◆ Task to carry out ◆
Which lines of the entries below run from the one holding "## Round 1: F30V, A45N and K49N" to the one holding "I27, in the", inclusive? Set down exactly those lines and no others.

◆ Extracted data ◆
========================
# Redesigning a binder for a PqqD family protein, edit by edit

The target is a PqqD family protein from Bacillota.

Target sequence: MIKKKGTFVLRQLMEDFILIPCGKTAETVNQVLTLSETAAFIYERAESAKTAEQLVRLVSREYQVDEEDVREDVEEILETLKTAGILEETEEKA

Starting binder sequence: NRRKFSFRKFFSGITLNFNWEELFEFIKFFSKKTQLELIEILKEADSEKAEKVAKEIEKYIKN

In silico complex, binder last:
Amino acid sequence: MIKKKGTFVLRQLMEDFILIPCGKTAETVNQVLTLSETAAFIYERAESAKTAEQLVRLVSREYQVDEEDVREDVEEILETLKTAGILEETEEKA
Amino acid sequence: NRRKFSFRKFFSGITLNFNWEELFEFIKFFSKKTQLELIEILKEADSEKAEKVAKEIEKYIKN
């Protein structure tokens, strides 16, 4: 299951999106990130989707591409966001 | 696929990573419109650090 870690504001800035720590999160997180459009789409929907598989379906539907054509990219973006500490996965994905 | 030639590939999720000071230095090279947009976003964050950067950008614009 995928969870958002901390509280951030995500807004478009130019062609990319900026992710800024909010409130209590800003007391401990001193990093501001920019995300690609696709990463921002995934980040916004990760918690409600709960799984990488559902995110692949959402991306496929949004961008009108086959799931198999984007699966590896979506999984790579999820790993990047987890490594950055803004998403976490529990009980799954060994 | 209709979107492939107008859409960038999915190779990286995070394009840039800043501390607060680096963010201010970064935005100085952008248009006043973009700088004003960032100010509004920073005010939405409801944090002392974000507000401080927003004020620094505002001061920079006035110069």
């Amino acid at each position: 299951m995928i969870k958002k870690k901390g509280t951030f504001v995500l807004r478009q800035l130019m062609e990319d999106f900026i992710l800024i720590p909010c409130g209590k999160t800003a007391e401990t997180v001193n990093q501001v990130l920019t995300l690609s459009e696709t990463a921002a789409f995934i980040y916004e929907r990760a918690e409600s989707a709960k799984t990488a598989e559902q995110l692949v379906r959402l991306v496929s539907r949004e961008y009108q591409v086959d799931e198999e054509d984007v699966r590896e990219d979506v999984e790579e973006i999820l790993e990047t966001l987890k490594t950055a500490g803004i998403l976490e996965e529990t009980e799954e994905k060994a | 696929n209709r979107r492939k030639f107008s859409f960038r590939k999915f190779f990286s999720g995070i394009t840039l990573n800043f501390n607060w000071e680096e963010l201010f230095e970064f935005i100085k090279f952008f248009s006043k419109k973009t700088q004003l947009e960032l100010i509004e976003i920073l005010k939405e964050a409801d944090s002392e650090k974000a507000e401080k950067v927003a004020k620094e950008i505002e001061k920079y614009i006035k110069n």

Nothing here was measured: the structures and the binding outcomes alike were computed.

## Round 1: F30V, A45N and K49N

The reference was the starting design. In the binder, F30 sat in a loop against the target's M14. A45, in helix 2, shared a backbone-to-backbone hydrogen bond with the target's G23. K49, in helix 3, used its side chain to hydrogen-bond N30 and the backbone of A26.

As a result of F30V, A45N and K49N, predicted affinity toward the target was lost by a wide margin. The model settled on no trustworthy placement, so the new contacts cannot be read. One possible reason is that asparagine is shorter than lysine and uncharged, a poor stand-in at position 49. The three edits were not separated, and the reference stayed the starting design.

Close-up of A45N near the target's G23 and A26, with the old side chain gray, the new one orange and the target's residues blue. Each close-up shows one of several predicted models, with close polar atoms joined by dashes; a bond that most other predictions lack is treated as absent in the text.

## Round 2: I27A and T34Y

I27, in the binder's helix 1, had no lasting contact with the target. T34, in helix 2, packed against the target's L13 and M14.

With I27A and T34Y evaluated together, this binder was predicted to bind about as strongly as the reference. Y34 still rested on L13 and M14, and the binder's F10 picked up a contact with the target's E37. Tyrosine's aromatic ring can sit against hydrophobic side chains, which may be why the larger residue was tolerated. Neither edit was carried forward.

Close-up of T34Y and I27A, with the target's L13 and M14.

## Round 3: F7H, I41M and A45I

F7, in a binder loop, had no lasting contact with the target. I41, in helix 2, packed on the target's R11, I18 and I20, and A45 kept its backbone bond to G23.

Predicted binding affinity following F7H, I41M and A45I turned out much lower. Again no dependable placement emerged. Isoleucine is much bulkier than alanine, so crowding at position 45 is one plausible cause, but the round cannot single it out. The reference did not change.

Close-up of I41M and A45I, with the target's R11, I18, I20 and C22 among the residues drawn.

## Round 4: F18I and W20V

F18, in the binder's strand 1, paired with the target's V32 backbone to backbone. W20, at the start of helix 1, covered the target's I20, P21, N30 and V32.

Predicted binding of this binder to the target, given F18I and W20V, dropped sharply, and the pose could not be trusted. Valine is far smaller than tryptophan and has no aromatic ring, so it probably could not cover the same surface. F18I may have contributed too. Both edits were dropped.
========================
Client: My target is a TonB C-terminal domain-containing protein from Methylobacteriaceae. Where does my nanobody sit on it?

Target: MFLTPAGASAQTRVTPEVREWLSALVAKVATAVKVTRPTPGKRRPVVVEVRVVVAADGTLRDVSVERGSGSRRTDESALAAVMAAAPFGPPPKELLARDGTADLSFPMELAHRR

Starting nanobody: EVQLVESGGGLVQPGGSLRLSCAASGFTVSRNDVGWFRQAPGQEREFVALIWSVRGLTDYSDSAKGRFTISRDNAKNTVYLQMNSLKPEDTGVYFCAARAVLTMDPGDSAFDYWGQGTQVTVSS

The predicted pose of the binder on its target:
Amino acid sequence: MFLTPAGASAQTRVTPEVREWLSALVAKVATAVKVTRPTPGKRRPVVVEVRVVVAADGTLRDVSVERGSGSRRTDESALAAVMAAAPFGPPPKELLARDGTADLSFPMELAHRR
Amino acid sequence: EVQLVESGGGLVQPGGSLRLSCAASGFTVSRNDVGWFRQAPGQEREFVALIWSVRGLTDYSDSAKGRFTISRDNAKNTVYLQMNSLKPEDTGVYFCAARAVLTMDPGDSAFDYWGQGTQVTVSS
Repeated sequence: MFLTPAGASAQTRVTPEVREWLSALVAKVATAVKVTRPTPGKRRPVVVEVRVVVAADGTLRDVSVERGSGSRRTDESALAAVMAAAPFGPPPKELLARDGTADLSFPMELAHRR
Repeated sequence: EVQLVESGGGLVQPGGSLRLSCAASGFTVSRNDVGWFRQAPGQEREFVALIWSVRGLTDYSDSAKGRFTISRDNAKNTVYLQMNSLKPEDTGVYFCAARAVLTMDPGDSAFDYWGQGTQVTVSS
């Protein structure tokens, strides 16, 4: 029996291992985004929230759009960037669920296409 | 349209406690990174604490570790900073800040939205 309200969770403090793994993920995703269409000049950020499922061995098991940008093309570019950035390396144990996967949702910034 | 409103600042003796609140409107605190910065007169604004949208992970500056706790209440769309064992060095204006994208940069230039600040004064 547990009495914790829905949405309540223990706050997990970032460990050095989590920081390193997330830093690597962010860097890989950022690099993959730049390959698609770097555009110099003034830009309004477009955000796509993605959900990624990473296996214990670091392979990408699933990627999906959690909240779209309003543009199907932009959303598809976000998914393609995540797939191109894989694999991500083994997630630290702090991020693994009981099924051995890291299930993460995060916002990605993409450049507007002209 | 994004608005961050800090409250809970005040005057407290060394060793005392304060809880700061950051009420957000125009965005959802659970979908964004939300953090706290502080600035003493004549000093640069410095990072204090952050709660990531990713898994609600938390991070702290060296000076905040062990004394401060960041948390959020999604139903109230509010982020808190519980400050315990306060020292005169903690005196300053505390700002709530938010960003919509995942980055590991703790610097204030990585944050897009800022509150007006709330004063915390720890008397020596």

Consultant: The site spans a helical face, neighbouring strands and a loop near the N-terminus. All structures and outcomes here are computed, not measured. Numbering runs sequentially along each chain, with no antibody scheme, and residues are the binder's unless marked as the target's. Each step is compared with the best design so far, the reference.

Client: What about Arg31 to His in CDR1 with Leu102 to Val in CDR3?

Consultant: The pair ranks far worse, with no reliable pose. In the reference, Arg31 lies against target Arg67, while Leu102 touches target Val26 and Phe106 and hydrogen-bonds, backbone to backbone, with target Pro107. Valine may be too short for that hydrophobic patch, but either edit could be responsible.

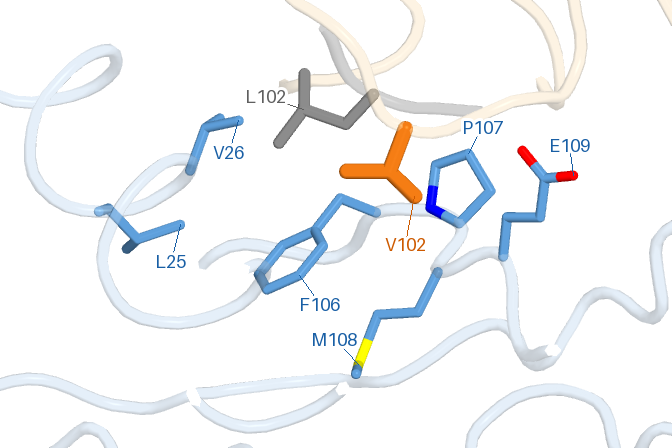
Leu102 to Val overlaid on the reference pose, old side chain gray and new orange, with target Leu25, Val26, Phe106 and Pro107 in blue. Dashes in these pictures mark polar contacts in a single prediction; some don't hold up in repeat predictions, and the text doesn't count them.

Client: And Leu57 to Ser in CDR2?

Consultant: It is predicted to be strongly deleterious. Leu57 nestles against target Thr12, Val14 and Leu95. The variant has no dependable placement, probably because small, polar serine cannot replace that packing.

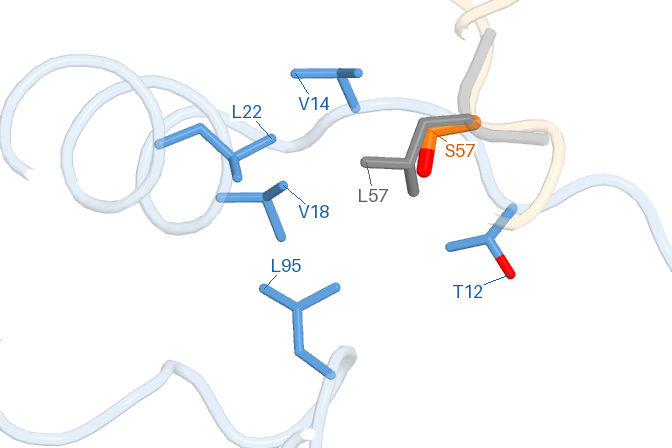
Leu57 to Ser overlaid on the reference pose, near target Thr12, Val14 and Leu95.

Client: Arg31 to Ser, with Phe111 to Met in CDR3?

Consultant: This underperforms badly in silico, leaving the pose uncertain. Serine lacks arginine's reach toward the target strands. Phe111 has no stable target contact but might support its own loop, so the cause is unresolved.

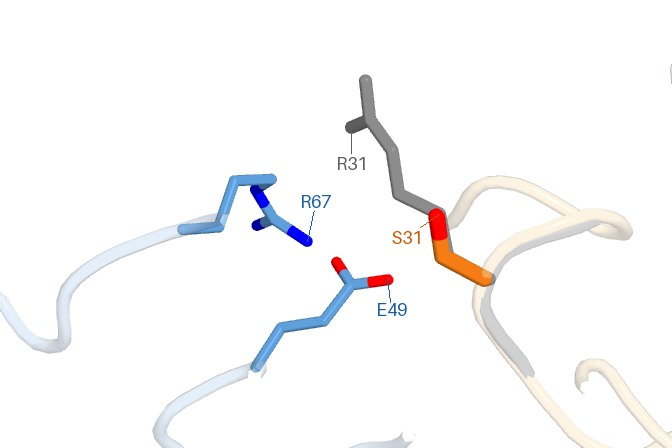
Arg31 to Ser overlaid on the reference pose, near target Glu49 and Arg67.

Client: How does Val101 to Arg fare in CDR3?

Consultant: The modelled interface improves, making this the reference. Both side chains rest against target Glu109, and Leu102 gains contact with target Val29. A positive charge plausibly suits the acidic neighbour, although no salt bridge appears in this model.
========================
◆ Solution to the problem ◆
## Round 1: F30V, A45N and K49N

The reference was the starting design. In the binder, F30 sat in a loop against the target's M14. A45, in helix 2, shared a backbone-to-backbone hydrogen bond with the target's G23. K49, in helix 3, used its side chain to hydrogen-bond N30 and the backbone of A26.

As a result of F30V, A45N and K49N, predicted affinity toward the target was lost by a wide margin. The model settled on no trustworthy placement, so the new contacts cannot be read. One possible reason is that asparagine is shorter than lysine and uncharged, a poor stand-in at position 49. The three edits were not separated, and the reference stayed the starting design.

Close-up of A45N near the target's G23 and A26, with the old side chain gray, the new one orange and the target's residues blue. Each close-up shows one of several predicted models, with close polar atoms joined by dashes; a bond that most other predictions lack is treated as absent in the text.

## Round 2: I27A and T34Y

I27, in the binder's helix 1, had no lasting contact with the target. T34, in helix 2, packed against the target's L13 and M14.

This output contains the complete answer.